Foreign-invested companies will in future be able to raise capital through the Chinese stock market and securities exchanges (article 17), and foreign investors and companies will have the right to repatriate firms either in RMB or a foreign currency under the Law.
The most contested area of foreign investment in China is almost certainly the problem of intellectual property protection and technology transfer. Articles 22 and 23 demand respect for the intellectual property of foreign companies investing in China, but may well come short of the expectations of many foreign corporations.
The Law also encourages coordinated engagement of foreign-invested enterprises, and asks that all layers of government stick by commitments made to foreign-owned companies.
The Foreign Investment Law should not be interpreted as merely a response to the ongoing trade negotiations with the United States, although clearly these are playing a role. More likely, it is a reflection of a growing awareness of the need to diversify foreign direct and indirect investment on the part of the Chinese Government.
China’s middle classes are growing in affluence, and with one of the most highly educated populations in the world, the attractiveness for basic manufacturing enterprises of investing in China, and for its increasingly sophisticated workers, is diminishing quickly. So, while certain manufacturers of light goods might be looking to relocate, China is seeking to attract far more sophisticated foreign enterprises and investors looking to benefit from the increasing capacity for high-end production and services. For these investors, the protection of intellectual property will be of paramount importance.

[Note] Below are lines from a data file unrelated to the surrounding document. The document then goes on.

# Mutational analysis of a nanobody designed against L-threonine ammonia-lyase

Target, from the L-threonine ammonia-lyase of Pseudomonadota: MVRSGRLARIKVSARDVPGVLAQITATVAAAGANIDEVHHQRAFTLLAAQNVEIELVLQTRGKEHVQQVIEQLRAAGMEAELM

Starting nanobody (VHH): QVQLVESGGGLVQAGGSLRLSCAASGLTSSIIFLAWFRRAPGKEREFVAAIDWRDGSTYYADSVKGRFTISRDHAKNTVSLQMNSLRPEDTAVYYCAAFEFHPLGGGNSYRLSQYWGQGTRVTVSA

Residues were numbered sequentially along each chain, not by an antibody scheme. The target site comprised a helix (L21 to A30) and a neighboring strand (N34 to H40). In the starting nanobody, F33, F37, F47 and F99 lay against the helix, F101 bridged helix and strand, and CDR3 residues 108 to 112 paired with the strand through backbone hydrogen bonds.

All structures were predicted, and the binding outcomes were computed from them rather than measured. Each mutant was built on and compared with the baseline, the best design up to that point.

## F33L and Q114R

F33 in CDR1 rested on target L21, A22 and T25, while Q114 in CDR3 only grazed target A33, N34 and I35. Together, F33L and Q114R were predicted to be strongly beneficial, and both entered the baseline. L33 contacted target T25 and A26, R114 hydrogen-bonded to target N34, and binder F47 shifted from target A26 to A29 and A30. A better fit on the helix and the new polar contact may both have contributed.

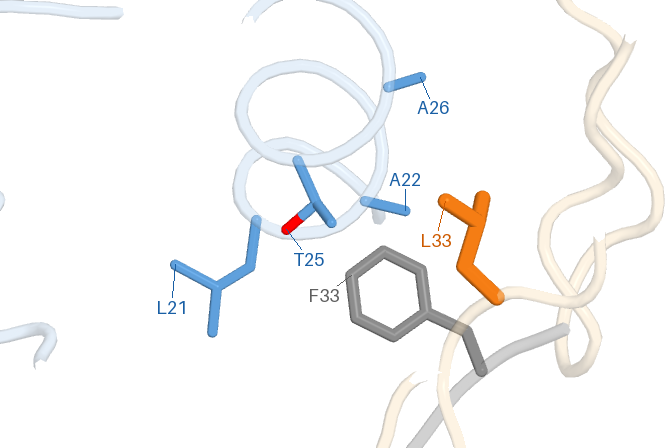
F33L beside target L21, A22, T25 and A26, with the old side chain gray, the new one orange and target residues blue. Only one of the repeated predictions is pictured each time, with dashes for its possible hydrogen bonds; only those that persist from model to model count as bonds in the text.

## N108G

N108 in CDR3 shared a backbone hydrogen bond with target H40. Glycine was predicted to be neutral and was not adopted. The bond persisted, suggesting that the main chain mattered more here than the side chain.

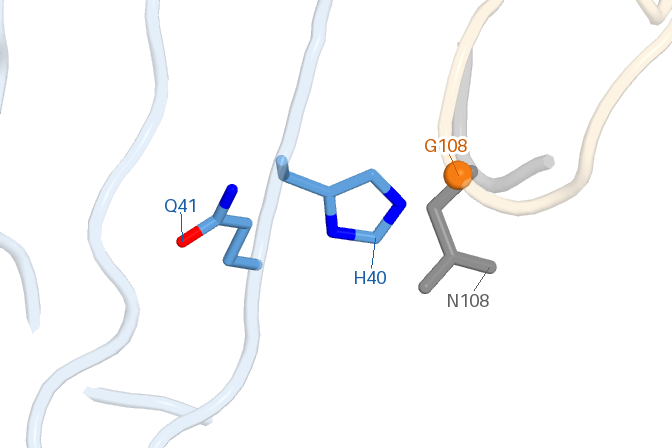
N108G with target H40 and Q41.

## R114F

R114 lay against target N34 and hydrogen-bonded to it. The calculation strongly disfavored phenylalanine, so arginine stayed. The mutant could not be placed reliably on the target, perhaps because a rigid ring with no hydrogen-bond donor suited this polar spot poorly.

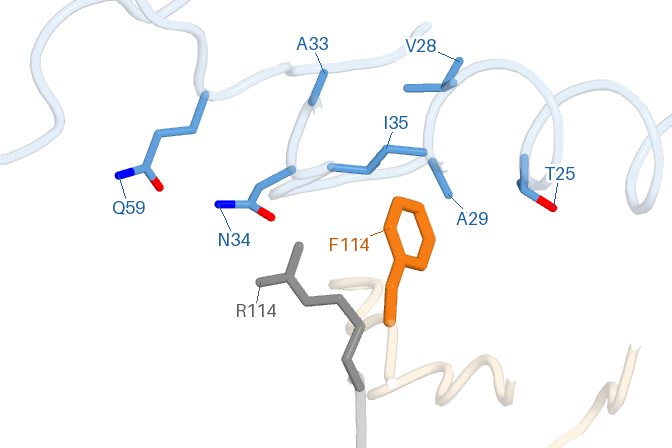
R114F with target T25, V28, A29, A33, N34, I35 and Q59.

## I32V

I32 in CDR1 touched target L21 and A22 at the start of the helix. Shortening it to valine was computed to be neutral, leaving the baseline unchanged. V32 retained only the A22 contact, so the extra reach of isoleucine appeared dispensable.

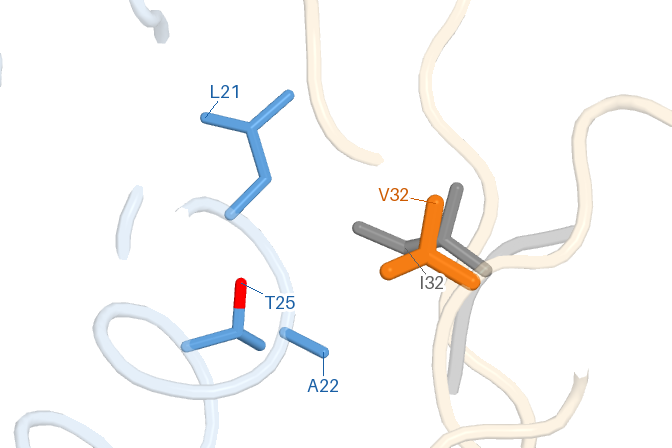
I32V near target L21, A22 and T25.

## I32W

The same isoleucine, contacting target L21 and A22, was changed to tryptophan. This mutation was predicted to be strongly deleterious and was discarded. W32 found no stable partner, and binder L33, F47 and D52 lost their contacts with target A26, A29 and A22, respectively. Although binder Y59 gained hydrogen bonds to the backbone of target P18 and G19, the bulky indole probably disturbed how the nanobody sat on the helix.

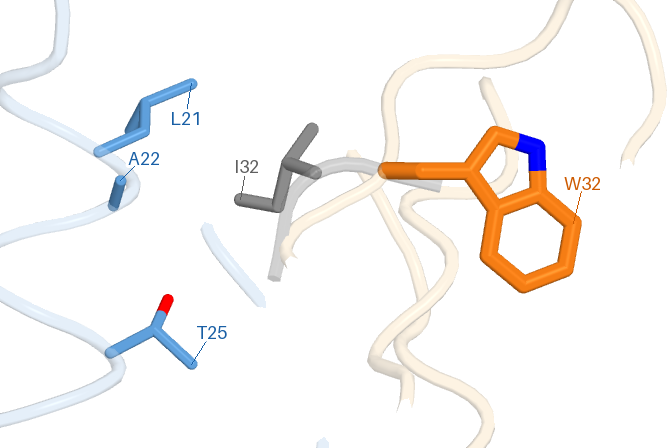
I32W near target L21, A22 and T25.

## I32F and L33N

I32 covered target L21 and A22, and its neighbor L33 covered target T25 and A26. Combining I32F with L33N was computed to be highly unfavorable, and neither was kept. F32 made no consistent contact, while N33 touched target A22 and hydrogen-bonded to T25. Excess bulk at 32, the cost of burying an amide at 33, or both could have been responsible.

While the success of the law will depend on an absolute rather than contingent commitment to the protection of investor rights, in the short term, the biggest factor shaping China’s opening of its domestic markets to greater overseas investment is likely to be geopolitical. Only if China and the United States are able to commit to greater respect for the national and economic security of the other party, while acting in a manner designed to engender greater mutual trust, respect and responsiveness will the preconditions exist for sustainable growth in mutual investment. For the time being, there are too many thorns in the batter for both sides to think about munching down the pancake.